First off, let me say that I hate townhall formats. Inevitably they pick people who have a hard time reading questions, they themselves wrote. The other thing is: outside of foreign policy shit, questions inevitably devolve to "what are you going to do for me" type crap. This one was slightly improved because the moderator got to screen the questions. That still didn't help with anunciation or people remembering that they need a microphone to be heard.

Bush did a lot better. Kerry did just as good.

The bit that confounded me was Kerry's response to the obligatory abortion question. Now, don't get me wrong, abortion is a topic I like to stay afield from (and after all this primarily a gun blog.)

Now the specific question doesn't matter, because Kerry didn't address the substance of a single question all night. His response was something like this:

"I'm a Catholic. I was raised Catholic. I went to Catholic school. I was an altar boy. I take my faith seriously, blah, blah, blah."

He states that religion constitutes deep belief.
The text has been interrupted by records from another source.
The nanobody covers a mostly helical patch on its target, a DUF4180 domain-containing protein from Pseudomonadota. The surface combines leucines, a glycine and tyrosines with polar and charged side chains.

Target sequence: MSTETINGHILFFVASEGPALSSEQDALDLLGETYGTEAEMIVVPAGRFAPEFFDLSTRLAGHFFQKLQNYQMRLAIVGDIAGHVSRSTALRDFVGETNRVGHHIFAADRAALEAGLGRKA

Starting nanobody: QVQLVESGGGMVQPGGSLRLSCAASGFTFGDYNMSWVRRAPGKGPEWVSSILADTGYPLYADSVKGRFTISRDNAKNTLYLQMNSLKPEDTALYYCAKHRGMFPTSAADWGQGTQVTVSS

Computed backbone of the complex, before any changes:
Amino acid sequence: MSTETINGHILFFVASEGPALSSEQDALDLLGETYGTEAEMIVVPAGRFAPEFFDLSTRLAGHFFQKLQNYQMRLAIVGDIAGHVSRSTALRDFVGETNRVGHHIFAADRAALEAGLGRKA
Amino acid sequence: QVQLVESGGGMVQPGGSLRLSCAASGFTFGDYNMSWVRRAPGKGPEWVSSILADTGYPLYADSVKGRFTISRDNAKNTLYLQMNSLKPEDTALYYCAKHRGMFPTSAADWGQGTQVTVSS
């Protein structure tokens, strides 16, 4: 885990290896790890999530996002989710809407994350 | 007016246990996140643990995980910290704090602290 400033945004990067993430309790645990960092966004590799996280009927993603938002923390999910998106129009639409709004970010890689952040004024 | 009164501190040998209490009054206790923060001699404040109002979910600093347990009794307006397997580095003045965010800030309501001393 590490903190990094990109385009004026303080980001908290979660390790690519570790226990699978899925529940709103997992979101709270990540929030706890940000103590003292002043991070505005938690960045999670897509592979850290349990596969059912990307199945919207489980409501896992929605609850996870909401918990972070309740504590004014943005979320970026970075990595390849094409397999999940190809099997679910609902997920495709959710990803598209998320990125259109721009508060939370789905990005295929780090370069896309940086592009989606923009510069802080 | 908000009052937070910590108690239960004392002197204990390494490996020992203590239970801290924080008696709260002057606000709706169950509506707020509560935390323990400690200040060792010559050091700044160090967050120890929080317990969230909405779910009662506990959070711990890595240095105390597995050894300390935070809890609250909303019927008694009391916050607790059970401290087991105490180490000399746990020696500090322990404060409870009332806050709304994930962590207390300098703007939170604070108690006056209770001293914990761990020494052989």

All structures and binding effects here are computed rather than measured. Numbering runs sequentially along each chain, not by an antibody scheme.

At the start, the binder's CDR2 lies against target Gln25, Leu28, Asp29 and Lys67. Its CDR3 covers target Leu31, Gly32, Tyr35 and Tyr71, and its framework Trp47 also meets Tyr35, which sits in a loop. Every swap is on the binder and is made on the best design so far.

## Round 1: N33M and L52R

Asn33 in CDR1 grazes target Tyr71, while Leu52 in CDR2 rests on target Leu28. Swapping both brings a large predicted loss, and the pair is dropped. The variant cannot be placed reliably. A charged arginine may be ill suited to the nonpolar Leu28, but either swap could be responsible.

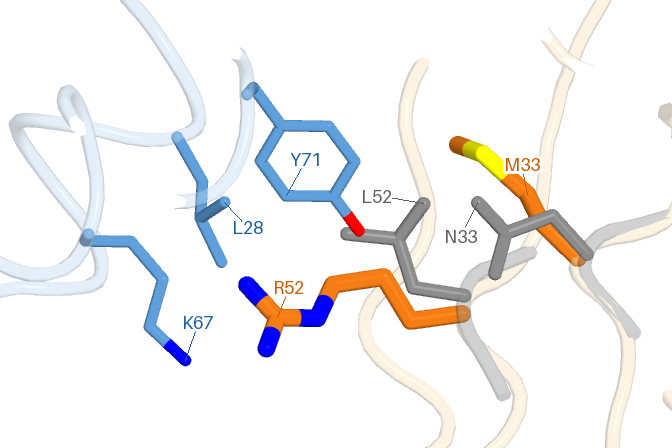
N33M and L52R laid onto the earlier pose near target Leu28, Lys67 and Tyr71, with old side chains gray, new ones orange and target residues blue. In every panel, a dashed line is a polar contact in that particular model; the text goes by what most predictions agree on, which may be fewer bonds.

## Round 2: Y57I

But then he pops off with how just because he believes in something, something deeply (after all he was an altar boy), he doesn't feel he should impose that belief on people who don't agree with him.

Now someone correct me if I'm wrong, but isn't being in modern government all about imposing your beliefs on people, regardless of whether they agree with you or not? Especially the liberal view of government?

After all, this guy owns a Chinese assault weapon as a souvenir from his service, but he thinks I'm too stupid to own a pistol without an internal lock?

Comments:
The thing that got me about his answer to the question about publicly funded abortions was that he wouldn't impose his views on others, therefore, he would pay for abortions with other people's money because poor people have the right to an abortion, but can't afford it. Well, I have the *right* to buy a porsche. I can't afford it. When will Kerry supply me with one?
 
As far as rights go, you don't have a right to a Porsche or an abortion, as far as I can see. Both are, what I would consider to be, privledges, from a Constitutional standpoint. Rights are ennumerated in that document.

But, to go with your example, you have a right to a Porsche. That means either everyone should own a Porsche or nobody should.

Welcome to the collective farm.
 
I agree with you on that, I don't really like it when people throw around the word "right" for such things. But, under a few definitions of the word, it fits. But if it's the government's job to supply to everyone everything that they are not forbidden to own... well, welcome to the soviet. Frankly, it's rather disturbing to have a major party nominee saying things like that.